As escolas portuguesas não estão preparadas para apoiar alunos com dislexia, devido, por exemplo, à falta de formação dos professores na área, defende a Dislex – Associação Portuguesa de Dislexia. 

Segundo esta entidade, «os especialistas são unânimes ao afirmar que, em Portugal, muito tem de ser feito para capacitar os professores a intervirem ao nível desta perturbação de aprendizagem».

Esta «chamada de atenção» surge no âmbito do Dia Mundial da Dislexia (amanhã, 10 de Outubro), disfunção neurológica que afeta uma em cada dez pessoas em todo o mundo.

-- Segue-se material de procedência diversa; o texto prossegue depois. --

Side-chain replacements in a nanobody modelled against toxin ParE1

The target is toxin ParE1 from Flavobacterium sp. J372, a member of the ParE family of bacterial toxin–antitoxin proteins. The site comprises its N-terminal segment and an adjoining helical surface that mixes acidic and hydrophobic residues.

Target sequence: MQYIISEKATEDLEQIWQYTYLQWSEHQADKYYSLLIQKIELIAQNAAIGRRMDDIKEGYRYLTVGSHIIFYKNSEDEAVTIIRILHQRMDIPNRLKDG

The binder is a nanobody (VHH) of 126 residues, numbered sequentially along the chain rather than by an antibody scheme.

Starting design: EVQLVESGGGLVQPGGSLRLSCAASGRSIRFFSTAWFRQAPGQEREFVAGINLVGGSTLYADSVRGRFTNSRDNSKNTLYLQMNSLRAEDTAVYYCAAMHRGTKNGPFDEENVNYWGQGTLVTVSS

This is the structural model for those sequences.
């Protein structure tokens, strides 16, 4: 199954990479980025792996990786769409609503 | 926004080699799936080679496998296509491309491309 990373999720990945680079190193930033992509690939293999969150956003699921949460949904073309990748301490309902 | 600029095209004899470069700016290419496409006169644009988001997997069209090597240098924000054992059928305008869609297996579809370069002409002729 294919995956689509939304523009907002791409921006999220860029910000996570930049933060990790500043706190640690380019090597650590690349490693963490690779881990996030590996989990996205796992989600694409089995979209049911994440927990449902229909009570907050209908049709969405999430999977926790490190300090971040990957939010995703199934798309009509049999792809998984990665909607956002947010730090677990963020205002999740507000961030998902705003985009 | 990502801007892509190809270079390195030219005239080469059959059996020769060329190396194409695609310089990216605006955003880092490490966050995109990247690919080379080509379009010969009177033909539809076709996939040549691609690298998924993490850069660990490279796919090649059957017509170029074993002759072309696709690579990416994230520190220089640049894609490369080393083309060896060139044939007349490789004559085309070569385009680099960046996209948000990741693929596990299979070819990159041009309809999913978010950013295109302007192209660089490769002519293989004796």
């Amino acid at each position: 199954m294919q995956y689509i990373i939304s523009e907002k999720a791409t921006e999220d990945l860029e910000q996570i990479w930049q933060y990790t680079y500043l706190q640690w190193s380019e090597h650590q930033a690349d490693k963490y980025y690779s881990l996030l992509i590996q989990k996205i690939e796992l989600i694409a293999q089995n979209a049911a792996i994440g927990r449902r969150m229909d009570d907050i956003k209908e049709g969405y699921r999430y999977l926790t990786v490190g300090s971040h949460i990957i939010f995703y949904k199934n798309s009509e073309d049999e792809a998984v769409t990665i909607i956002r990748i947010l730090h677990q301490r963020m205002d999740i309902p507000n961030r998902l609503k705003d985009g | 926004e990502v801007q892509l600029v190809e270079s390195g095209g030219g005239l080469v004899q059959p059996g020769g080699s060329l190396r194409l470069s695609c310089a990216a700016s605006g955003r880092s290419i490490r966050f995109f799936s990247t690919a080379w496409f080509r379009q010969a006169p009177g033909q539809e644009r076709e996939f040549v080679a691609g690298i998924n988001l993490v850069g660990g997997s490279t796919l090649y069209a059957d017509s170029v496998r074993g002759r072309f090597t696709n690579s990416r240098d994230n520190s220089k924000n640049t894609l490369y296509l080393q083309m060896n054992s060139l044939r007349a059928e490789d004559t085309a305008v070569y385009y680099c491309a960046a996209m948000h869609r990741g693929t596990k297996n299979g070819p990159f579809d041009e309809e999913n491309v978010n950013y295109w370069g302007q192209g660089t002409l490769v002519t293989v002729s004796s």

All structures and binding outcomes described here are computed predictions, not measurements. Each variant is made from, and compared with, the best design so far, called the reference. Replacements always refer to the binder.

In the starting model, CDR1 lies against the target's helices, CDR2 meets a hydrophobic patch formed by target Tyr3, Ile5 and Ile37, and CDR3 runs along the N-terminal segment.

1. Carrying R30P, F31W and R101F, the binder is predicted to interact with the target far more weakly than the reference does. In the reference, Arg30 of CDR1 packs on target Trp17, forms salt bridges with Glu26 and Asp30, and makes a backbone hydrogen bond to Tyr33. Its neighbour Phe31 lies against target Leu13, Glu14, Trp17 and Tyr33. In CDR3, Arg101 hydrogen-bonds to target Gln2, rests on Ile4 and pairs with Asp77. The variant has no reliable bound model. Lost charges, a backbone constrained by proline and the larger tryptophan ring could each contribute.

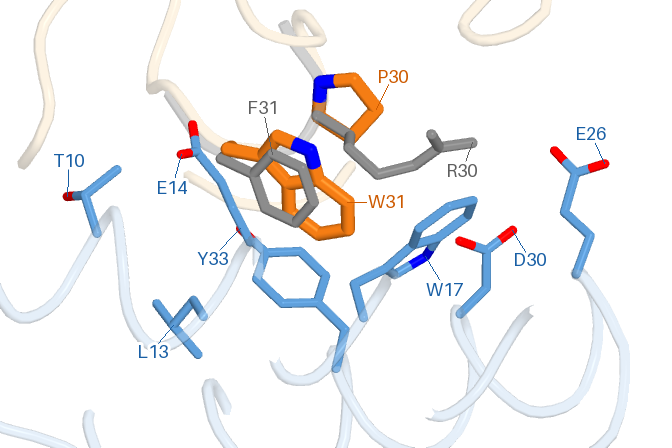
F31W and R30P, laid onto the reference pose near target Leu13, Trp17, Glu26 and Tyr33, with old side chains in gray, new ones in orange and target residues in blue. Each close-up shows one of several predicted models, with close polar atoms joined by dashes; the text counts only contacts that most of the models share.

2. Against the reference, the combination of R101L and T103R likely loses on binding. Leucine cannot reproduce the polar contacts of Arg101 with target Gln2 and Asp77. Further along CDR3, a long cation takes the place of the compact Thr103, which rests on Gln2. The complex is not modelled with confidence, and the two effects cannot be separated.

«As escolas debatem-se com a questão da falta de recursos, nomeadamente humanos. Os professores não têm formação na área da dislexia, o que dificulta a identificação atempada e a intervenção de forma diferenciada, em contexto de sala de aula», considera adianta Helena Serra, presidente da Dislex.

«Falamos de uma condição neurológica que atinge 48% dos alunos com necessidade de medidas de suporte à aprendizagem e à inclusão. A formação dos professores é um fator essencial para intervir de forma adequada na dislexia, em contexto de sala de aula, promovendo-se o desenvolvimento salutar e o sucesso escolar dos alunos», diz a Dislex.

«Em Julho deste ano assistimos a uma alteração na legislação, de forma a assegurar o ensino inclusivo. É retirado o foco de um grupo de alunos com determinada patologia, colocando-o no todo que é a escola. Desaparece, assim, a designação de alunos com necessidades educativas especiais para que qualquer aluno, independentemente de possuir o diagnóstico de uma patologia neurológica, beneficie das medidas previstas na nova lei», acrescenta.

«A decisão de sinalizar um aluno disléxico terá, como sempre, de decorrer de uma avaliação. No caso dos alunos que estavam já integrados na educação especial, deverá proceder-se a uma reavaliação que permita identificar as medidas que os podem ajudar. O jovem deverá ser acompanhado através de medidas universais e seletivas e pode beneficiar de adaptações ao processo de avaliação, previstas no artigo 28.º (tempo suplementar, leitura de enunciados em sala à parte)», conclui Helena Serra.

A dislexia é uma perturbação específica de aprendizagem, com origem neurológica, caracterizada por dificuldades no reconhecimento adequado das palavras, por um discurso pobre e dificuldades de descodificação, resultantes de um défice na componente fonológica da linguagem.

Ainda que esteja relacionada com a aprendizagem da leitura, a dislexia pode ter consequências noutras áreas académicas e a nível emocional e comportamental. É frequente a comorbidade com outras perturbações: perturbação específica da linguagem, discalculia, disortografia, descoordenação motora, défice de atenção com ou sem hiperatividade, alterações do comportamento, perturbação do humor, perturbação de oposição e desvalorização da autoestima.

Estima-se que a dislexia afete 600 milhões em todo o mundo.